Regional District says it’s fielding complaints from people who think odour is coming from nearby water pollution control centre. 

 

The herring spawn in March on the east side of Vancouver Island was one of the largest in recent memory and 
now two months later, those rotting eggs on local beaches are a daily reminder.
 
“You wouldn’t want to be on the beach” said a local resident. “It’s that bad.”
 
“The spring time has brought at usual permeation of the roe smell” Columbia Beach resident Bill Flower told CHEK News. “We kind of know it’s coming.”
 
“It is pretty bad yeah” said Carol Ross who was walking her dog at the French Creek marina. “Almost like a treatment plant.” 
 
So it’s no surprise then that the Regional District of Nanaimo has been fielding numerous complaints from residents wondering if the smell is coming from the nearby French Creek Water Pollution Control Centre. 
 
“We’re getting more calls and we’re preparing ourselves knowing the quantity of roe on the beach” said RDN Manager of Wastewater Service Sean De Pol. “In some areas it’s a foot thick. So you have a large area of organic matter on the beach.

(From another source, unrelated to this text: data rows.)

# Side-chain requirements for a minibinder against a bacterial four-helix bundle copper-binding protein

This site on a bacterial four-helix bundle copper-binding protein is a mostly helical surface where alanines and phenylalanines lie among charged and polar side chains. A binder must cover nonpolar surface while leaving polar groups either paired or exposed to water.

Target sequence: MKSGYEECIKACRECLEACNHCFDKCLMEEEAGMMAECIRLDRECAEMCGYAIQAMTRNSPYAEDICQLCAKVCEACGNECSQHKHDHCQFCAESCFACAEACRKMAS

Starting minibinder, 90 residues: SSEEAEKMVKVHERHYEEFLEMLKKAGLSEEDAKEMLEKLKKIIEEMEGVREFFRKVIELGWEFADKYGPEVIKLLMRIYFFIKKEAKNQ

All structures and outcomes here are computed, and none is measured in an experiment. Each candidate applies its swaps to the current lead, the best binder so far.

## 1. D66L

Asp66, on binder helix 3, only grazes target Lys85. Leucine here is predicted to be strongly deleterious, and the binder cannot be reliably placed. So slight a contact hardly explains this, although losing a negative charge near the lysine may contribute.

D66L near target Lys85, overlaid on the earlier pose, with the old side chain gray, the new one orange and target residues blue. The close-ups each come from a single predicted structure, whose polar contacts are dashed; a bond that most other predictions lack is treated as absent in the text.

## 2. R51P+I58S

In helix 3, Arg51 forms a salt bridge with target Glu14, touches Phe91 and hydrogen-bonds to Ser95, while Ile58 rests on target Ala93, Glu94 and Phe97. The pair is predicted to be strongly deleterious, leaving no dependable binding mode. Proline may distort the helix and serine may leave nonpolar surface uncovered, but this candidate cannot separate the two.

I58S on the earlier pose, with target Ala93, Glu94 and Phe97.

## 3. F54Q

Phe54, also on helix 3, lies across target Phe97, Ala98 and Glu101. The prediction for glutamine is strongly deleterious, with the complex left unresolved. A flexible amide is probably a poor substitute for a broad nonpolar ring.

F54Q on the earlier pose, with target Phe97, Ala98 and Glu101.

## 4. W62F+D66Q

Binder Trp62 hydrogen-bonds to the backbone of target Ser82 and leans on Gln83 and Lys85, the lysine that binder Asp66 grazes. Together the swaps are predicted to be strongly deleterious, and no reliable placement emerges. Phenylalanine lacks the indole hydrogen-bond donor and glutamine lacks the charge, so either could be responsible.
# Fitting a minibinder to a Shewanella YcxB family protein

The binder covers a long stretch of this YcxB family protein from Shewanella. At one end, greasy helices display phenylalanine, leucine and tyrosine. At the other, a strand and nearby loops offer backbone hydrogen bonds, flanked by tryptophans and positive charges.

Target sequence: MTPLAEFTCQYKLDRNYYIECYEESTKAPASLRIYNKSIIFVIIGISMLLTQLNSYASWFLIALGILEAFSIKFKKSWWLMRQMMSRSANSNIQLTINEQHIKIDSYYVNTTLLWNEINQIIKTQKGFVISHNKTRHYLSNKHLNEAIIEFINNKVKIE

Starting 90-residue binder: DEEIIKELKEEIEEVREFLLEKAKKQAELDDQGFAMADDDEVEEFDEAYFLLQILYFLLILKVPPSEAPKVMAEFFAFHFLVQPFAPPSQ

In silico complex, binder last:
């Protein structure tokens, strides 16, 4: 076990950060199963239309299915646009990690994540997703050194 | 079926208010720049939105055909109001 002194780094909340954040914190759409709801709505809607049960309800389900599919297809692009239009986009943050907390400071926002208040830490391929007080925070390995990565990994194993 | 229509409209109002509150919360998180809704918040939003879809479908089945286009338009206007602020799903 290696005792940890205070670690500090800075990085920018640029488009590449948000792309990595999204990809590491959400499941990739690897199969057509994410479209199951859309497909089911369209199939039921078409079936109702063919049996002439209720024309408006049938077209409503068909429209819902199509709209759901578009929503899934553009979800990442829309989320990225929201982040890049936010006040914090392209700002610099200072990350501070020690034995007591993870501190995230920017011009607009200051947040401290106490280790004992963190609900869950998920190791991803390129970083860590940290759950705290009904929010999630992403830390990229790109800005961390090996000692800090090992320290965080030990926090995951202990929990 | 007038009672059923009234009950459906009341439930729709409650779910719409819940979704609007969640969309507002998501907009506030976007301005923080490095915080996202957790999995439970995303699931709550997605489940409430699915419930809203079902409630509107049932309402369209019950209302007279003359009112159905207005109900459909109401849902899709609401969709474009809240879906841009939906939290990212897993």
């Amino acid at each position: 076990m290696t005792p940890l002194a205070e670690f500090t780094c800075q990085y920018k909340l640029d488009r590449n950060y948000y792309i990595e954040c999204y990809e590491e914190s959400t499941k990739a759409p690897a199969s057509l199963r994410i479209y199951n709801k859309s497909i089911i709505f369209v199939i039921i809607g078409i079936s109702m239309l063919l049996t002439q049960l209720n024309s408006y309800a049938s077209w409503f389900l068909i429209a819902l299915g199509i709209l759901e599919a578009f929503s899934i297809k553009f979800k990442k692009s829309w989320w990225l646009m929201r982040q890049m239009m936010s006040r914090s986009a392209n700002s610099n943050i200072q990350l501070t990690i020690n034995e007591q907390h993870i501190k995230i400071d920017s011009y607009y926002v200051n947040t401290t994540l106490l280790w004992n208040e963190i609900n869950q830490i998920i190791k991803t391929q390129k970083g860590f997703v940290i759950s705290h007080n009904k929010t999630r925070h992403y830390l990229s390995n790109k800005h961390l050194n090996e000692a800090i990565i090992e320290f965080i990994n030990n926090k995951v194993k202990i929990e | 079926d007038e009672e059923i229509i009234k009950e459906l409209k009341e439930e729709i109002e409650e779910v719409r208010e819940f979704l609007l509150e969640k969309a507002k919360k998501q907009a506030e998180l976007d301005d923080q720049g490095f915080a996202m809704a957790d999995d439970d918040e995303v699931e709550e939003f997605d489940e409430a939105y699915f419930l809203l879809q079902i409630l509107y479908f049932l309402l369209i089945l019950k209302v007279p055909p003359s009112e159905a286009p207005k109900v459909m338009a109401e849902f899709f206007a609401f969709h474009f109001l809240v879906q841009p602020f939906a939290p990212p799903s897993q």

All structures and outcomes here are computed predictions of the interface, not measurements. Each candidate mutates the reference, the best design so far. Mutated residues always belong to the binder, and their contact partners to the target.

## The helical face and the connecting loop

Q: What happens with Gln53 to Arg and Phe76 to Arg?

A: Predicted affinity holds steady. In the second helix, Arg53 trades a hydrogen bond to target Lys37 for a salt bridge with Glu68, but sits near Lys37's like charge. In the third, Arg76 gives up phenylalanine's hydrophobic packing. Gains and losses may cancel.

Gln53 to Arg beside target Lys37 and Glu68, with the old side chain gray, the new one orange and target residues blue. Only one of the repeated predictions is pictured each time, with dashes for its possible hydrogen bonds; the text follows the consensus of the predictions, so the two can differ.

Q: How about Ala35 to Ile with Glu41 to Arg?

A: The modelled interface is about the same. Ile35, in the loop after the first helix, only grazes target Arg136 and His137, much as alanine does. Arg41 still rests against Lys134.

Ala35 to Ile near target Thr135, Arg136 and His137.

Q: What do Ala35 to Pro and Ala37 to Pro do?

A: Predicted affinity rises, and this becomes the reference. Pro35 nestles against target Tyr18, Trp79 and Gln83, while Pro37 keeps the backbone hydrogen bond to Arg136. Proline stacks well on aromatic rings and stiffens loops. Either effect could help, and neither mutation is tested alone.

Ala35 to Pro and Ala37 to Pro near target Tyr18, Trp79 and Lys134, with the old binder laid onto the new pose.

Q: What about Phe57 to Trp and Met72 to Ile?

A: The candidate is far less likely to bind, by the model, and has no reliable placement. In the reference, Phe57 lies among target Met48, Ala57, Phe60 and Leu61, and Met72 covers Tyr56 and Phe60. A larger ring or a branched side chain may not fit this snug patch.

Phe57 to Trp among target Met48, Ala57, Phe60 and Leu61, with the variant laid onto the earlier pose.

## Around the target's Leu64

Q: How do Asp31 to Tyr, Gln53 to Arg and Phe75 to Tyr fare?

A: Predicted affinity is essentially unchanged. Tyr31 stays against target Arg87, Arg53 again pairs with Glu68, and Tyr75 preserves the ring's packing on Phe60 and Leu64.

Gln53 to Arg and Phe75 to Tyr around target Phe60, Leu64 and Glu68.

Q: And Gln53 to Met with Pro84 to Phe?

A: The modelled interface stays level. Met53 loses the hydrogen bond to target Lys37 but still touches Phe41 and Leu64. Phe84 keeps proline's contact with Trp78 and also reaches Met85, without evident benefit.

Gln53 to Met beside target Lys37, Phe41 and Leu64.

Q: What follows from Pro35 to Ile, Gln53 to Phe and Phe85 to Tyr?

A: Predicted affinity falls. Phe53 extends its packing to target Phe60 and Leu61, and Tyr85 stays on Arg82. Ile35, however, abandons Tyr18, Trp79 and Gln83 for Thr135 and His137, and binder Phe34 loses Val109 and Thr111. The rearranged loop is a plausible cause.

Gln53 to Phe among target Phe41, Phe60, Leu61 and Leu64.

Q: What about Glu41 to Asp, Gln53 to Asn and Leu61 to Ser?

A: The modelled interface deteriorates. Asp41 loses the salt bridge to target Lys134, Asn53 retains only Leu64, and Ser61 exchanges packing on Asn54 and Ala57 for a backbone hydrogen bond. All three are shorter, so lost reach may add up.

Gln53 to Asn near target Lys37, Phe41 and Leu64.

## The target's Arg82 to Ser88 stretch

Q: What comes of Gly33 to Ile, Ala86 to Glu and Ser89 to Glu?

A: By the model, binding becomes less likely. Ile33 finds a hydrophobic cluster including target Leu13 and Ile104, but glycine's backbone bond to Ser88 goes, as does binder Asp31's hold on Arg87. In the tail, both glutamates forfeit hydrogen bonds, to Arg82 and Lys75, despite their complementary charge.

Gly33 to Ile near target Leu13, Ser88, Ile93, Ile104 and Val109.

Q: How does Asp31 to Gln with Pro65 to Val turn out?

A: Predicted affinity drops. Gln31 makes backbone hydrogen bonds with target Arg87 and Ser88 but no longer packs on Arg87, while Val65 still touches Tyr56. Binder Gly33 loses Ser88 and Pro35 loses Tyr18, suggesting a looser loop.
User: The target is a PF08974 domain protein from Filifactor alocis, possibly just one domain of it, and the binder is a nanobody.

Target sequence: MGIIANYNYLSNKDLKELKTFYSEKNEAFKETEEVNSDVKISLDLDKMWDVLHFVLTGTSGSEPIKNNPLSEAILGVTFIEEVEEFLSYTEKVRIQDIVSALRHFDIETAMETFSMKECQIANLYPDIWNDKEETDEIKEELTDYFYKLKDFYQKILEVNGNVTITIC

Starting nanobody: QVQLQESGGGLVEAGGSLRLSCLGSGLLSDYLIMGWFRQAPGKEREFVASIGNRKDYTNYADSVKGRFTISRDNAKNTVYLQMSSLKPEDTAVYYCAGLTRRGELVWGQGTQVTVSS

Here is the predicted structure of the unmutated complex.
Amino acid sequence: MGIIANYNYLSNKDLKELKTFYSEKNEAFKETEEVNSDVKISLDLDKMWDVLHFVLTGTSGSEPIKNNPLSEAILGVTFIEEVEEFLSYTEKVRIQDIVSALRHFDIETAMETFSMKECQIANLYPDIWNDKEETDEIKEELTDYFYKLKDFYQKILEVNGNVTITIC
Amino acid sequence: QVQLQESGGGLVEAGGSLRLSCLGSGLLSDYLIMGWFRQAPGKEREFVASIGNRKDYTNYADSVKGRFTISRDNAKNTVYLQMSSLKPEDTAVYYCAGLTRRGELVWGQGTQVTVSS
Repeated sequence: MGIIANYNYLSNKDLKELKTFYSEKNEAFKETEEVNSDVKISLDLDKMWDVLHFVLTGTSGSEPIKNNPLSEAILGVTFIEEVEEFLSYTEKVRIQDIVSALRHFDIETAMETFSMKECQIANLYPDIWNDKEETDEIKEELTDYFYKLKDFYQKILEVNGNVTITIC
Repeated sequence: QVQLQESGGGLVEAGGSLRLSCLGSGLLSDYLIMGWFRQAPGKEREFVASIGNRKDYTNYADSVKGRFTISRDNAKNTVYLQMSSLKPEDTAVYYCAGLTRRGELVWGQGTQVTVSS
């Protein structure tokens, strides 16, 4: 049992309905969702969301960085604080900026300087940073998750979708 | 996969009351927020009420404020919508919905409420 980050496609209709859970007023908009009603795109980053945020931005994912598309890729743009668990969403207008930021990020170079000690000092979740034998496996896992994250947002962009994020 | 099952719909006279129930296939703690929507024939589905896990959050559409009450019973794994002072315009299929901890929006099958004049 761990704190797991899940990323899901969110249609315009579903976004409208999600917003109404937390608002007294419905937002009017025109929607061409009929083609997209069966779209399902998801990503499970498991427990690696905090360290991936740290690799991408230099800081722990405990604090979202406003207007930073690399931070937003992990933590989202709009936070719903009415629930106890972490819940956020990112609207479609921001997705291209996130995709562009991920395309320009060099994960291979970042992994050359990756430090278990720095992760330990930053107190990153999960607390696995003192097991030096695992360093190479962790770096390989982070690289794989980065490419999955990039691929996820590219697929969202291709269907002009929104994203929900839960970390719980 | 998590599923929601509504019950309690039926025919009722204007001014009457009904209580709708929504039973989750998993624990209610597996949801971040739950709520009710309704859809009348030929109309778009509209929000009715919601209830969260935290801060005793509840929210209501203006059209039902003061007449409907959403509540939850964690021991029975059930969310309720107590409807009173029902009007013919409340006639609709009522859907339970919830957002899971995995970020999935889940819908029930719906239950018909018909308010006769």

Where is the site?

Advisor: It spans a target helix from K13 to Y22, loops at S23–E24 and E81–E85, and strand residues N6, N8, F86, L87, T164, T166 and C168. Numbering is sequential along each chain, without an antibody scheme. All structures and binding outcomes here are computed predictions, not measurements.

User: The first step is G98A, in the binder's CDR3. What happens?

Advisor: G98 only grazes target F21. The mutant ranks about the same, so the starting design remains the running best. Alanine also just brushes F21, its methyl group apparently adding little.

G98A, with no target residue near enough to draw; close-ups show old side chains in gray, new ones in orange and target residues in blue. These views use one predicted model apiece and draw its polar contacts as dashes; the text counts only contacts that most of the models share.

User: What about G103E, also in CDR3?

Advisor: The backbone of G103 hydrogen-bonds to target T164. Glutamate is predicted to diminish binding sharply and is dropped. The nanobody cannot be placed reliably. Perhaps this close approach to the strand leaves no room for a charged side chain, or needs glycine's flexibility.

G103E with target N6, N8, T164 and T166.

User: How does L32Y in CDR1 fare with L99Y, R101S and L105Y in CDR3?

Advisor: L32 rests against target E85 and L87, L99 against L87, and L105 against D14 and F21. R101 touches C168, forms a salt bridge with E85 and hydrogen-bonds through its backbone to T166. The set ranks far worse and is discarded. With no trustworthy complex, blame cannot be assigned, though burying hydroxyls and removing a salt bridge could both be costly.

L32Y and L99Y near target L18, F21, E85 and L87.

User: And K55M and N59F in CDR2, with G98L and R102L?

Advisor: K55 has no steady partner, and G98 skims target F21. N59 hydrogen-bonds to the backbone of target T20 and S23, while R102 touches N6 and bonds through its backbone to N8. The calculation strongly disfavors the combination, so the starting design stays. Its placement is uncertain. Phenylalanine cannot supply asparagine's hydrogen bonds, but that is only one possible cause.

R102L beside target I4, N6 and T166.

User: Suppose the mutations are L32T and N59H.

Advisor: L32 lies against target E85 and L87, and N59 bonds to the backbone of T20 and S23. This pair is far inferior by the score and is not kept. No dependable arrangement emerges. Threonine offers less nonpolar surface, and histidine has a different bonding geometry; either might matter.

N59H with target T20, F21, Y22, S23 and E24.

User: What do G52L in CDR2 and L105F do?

We do know that if it heats up it will get worse than it is right now.”
 
Combined with the fact that there are more eggs on the beach this spring, the weather also hasn’t helped.
 
It’s been cooler than normal meaning the eggs haven’t decomposed as quick as in other years. 
 
“hydrogen sulphide is rotten eggs and that’s exactly what what you have on the beach is eggs, tiny eggs rotting” added De Pol.  “Now hydrogen sulphide is associated with the breakdown of other organics and we happen to have a wastewater treatment plant on the opposite side of the road that does from time to time produce that same odour.”
 
Some residents of the French Creek area say it’s actually worse there because of a breakwater at the marina that results in more seaweed and eggs being left on the beach. 
 
“They’re extending the breakwater and the more they extend the breakwater, the bigger a catch basin is formed.”